Coltart, a staunch sports fan, was Zimbabwe’s Sports Minister during an inclusive government between 2009 and 2013 whilst Murphy was the coach when the country featured in the inaugural Rugby World Cup in 1987 in New Zealand where the Sables were the only African team in the tournament, as they were again in the following edition in 1991.

Wrote Coltart, in reaction to a post by Murphy: “I am saddened by the news that Bucky Buchanan has died. My deepest condolences are extended to Lydia and the entire family.”

Murphy had earlier posted: “RIP Bucky Buchanan, one of the all-time greats.”

Kenyon Ziehl, an all-round Zimbabwean sportsman who later made his name as a cricket administrator – having been part of the Southern African nation’s 1987 Rugby World Cup squad – was coached by the late Buchanan in a Zimbabwe Under-19 side that hosted England Schools in the early 80s.

“He was a bit before my time, but he coached me for Zimbabwe Under-19s against English Schools in 1982,” Ziehl told SportsCast on Tuesday.

“He was an incredible rugby player, a tough and resilient scrumhalf.
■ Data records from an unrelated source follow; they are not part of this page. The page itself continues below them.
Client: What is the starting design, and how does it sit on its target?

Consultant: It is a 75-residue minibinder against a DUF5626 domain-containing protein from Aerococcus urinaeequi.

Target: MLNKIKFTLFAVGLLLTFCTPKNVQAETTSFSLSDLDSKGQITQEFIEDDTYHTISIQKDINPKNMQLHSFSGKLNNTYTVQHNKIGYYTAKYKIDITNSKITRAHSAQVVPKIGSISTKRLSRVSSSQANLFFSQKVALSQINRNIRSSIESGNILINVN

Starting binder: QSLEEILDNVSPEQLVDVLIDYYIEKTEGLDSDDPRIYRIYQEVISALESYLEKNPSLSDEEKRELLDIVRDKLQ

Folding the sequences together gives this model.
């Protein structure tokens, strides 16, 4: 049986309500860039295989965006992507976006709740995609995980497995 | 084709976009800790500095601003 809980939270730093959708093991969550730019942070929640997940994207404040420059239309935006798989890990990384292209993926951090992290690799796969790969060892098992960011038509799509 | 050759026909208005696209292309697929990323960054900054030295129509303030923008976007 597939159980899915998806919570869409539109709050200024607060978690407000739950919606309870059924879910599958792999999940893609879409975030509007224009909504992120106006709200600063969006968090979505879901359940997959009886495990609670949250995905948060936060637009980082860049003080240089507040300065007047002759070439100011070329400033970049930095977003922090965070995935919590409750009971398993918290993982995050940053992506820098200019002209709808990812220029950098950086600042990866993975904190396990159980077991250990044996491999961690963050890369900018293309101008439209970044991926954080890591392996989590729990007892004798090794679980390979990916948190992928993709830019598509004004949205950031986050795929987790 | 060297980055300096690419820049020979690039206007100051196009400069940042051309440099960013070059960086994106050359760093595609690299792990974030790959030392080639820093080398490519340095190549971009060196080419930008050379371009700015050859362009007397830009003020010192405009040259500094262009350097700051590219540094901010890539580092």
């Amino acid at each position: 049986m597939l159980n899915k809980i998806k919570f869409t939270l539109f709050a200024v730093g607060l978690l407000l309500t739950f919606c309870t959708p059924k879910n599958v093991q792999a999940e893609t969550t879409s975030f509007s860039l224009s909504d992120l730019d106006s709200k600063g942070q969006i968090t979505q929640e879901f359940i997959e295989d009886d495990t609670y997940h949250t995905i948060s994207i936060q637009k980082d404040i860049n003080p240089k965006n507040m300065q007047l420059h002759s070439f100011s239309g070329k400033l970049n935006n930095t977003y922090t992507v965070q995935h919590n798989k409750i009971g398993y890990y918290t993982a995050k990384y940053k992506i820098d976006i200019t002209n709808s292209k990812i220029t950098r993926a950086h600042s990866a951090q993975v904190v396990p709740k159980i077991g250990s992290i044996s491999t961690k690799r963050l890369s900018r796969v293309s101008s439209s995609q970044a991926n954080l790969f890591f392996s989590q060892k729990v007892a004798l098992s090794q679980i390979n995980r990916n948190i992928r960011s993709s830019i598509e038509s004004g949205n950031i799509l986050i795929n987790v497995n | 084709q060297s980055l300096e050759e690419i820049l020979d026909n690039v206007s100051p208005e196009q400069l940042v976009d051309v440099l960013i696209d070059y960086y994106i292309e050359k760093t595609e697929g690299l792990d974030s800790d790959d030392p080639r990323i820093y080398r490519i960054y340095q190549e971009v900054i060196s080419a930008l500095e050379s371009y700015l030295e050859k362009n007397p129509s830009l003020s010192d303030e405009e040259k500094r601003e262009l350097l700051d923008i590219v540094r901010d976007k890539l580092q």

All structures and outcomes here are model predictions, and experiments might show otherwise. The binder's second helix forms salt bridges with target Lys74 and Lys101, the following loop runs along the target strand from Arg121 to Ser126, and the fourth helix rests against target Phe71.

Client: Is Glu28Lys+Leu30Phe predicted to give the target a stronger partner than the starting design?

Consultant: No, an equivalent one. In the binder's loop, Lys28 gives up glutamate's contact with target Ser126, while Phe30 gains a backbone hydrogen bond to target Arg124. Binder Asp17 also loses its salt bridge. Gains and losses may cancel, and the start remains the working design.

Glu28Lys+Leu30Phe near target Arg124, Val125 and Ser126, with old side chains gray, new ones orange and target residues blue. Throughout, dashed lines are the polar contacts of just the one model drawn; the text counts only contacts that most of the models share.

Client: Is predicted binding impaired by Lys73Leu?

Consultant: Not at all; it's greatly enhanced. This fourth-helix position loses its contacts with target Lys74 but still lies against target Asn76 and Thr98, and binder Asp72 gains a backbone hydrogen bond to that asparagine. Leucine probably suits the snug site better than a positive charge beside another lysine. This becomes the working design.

We, as youngsters, looked up to him.”

Buchanan, with 73 appearances in the green-and-white stripes of Rhodesia (Zimbabwe before 1980), became the country’s most capped player at that time.
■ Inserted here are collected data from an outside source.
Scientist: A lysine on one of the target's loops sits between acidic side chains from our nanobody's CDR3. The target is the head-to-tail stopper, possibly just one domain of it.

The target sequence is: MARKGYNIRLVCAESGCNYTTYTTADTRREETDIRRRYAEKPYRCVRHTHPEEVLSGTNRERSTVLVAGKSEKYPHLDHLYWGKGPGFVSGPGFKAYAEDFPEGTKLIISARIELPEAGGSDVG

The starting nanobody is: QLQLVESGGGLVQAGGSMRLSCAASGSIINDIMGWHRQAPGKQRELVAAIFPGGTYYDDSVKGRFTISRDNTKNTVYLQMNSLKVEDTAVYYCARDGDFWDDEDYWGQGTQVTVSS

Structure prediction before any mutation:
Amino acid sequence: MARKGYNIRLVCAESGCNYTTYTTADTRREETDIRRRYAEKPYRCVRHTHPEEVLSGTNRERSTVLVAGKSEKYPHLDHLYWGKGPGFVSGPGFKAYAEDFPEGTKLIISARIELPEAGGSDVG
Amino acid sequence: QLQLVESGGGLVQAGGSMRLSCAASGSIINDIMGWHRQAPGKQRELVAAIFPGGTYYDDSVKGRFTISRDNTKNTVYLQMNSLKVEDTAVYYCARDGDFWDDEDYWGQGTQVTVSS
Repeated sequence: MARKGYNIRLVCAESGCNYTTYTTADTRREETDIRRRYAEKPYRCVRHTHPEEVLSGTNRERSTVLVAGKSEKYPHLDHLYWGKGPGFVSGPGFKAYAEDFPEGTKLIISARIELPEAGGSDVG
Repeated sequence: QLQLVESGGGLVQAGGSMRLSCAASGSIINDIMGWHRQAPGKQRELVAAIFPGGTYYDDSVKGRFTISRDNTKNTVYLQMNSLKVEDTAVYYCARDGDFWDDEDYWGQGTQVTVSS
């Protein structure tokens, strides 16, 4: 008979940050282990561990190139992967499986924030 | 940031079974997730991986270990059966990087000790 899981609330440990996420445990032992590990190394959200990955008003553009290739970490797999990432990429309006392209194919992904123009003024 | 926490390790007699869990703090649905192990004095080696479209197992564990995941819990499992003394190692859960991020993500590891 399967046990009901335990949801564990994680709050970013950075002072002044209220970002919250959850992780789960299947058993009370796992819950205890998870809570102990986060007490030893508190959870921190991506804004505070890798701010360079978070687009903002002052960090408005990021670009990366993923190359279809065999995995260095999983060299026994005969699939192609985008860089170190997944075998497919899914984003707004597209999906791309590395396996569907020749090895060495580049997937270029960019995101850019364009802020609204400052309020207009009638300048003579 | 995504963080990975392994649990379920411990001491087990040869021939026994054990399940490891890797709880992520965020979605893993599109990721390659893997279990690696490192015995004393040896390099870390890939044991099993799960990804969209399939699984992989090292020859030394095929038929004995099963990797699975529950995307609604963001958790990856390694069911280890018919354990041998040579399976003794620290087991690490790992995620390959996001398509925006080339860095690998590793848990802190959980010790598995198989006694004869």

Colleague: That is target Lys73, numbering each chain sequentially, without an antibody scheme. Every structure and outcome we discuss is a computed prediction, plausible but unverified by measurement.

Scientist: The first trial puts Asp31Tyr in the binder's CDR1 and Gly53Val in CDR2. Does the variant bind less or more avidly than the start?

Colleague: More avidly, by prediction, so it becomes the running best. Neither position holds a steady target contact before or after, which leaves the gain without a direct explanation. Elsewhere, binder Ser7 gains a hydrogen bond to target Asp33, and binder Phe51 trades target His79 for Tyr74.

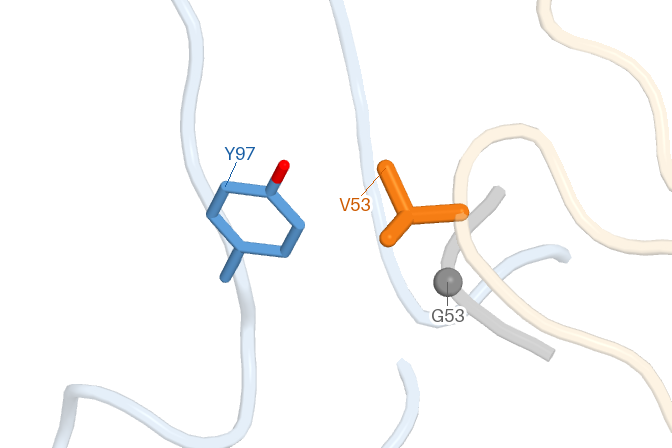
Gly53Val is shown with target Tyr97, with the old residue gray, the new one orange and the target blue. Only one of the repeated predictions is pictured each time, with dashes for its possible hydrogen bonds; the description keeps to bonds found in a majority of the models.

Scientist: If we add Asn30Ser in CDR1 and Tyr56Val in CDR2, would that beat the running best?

Despite some of those games not being international Tests, it was all the same an incredible number in this extremely physical sport.

Veteran sportswriter Glen Byrom, in his co-authored book on iconic Rhodesian-Zimbabwean sports stars, described Buchanan as a “durable” player.

“Buchanan’s record is more than an impressive statistic, for he has proved himself to be one of the most durable players ever to step onto a Southern African rugby field,” wrote Byrom.

“A short, solidly built man, he is driven by a fierce sense of competitiveness and patriotism and sustained by an excess of courage that has long been admired by local rugby fans.”

Hailing for Matabeleland, Buchanan captained the new nation of Zimbabwe in 1980 on a three-game tour of South Africa. He led the Zimbabweans to a 36-6 victory over Eastern Free State in Bethlehem.

Described by Byrom in the book as the “epitome of a team man and patriot,” Bulawayo-born Buchanan captained the country in nearly 50 games, a national record.